---------- Supplied material

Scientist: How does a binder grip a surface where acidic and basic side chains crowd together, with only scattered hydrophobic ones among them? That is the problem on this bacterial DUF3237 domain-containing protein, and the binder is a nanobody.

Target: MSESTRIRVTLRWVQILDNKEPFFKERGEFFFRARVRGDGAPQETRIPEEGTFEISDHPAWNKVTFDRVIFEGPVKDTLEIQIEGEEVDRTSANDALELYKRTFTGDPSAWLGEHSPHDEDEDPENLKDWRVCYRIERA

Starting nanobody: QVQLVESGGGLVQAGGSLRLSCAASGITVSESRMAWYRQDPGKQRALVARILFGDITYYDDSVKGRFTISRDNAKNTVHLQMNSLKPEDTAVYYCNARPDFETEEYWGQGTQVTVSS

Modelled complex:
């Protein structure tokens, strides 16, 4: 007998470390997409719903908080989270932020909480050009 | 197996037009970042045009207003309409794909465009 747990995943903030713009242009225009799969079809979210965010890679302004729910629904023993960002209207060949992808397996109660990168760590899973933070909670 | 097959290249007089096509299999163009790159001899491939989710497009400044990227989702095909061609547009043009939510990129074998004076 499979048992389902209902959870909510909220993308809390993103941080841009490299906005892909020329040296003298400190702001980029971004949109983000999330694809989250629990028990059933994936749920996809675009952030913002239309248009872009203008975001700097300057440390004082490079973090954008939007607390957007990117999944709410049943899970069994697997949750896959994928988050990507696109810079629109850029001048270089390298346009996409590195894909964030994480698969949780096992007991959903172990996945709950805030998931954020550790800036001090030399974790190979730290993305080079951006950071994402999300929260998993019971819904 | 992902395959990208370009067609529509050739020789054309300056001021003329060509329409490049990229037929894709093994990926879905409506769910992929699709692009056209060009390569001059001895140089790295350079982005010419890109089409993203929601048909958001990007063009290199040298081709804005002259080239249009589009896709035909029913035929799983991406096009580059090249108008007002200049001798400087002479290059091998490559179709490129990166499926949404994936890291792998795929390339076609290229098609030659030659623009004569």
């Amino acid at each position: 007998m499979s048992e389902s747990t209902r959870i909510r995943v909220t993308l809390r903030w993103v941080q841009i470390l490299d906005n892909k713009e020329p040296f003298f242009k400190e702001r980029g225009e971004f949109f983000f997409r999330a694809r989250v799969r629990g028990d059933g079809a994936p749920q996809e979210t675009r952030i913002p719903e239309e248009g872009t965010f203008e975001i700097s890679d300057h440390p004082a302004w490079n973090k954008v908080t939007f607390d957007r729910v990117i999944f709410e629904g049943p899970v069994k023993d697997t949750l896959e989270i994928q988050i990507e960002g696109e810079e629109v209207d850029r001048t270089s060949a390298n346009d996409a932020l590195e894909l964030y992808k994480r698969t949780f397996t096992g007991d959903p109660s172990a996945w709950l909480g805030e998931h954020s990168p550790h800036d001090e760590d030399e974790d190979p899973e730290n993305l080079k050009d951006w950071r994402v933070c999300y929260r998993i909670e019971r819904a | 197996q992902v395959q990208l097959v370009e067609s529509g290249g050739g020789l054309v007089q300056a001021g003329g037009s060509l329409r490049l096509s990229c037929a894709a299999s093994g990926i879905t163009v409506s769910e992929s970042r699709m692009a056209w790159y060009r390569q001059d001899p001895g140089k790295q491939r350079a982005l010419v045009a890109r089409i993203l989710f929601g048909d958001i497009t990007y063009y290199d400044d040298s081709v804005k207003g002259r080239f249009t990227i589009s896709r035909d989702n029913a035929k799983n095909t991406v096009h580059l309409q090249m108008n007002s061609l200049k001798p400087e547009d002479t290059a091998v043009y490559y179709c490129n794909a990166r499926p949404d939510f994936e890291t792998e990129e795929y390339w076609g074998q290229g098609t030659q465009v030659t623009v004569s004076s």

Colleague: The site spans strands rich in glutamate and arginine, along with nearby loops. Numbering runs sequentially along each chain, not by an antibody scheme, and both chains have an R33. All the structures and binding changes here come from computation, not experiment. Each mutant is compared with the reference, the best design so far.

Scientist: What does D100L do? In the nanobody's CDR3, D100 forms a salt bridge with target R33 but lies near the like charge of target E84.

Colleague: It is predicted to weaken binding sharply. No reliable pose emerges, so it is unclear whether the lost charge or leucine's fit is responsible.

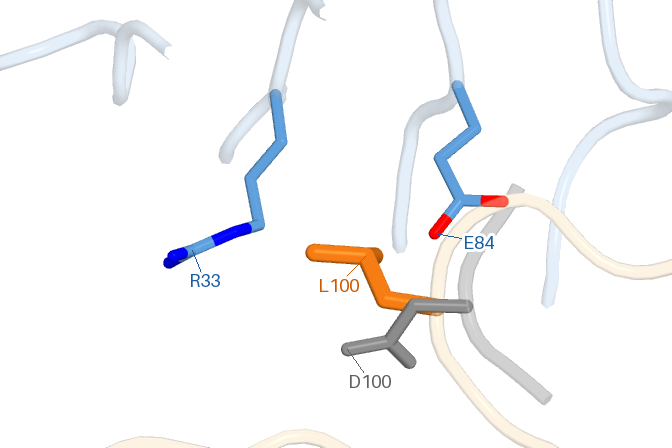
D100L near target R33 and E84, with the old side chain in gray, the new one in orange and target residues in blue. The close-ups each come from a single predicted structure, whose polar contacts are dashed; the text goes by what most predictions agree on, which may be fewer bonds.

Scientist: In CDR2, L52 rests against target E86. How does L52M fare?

--------------------

Your answer should consist of the lines from the line with "Colleague: The site" to the line with "Colleague: It is" above, repeated exactly, both ends included.

[Answer for this exercise]
Colleague: The site spans strands rich in glutamate and arginine, along with nearby loops. Numbering runs sequentially along each chain, not by an antibody scheme, and both chains have an R33. All the structures and binding changes here come from computation, not experiment. Each mutant is compared with the reference, the best design so far.

Scientist: What does D100L do? In the nanobody's CDR3, D100 forms a salt bridge with target R33 but lies near the like charge of target E84.

Colleague: It is predicted to weaken binding sharply. No reliable pose emerges, so it is unclear whether the lost charge or leucine's fit is responsible.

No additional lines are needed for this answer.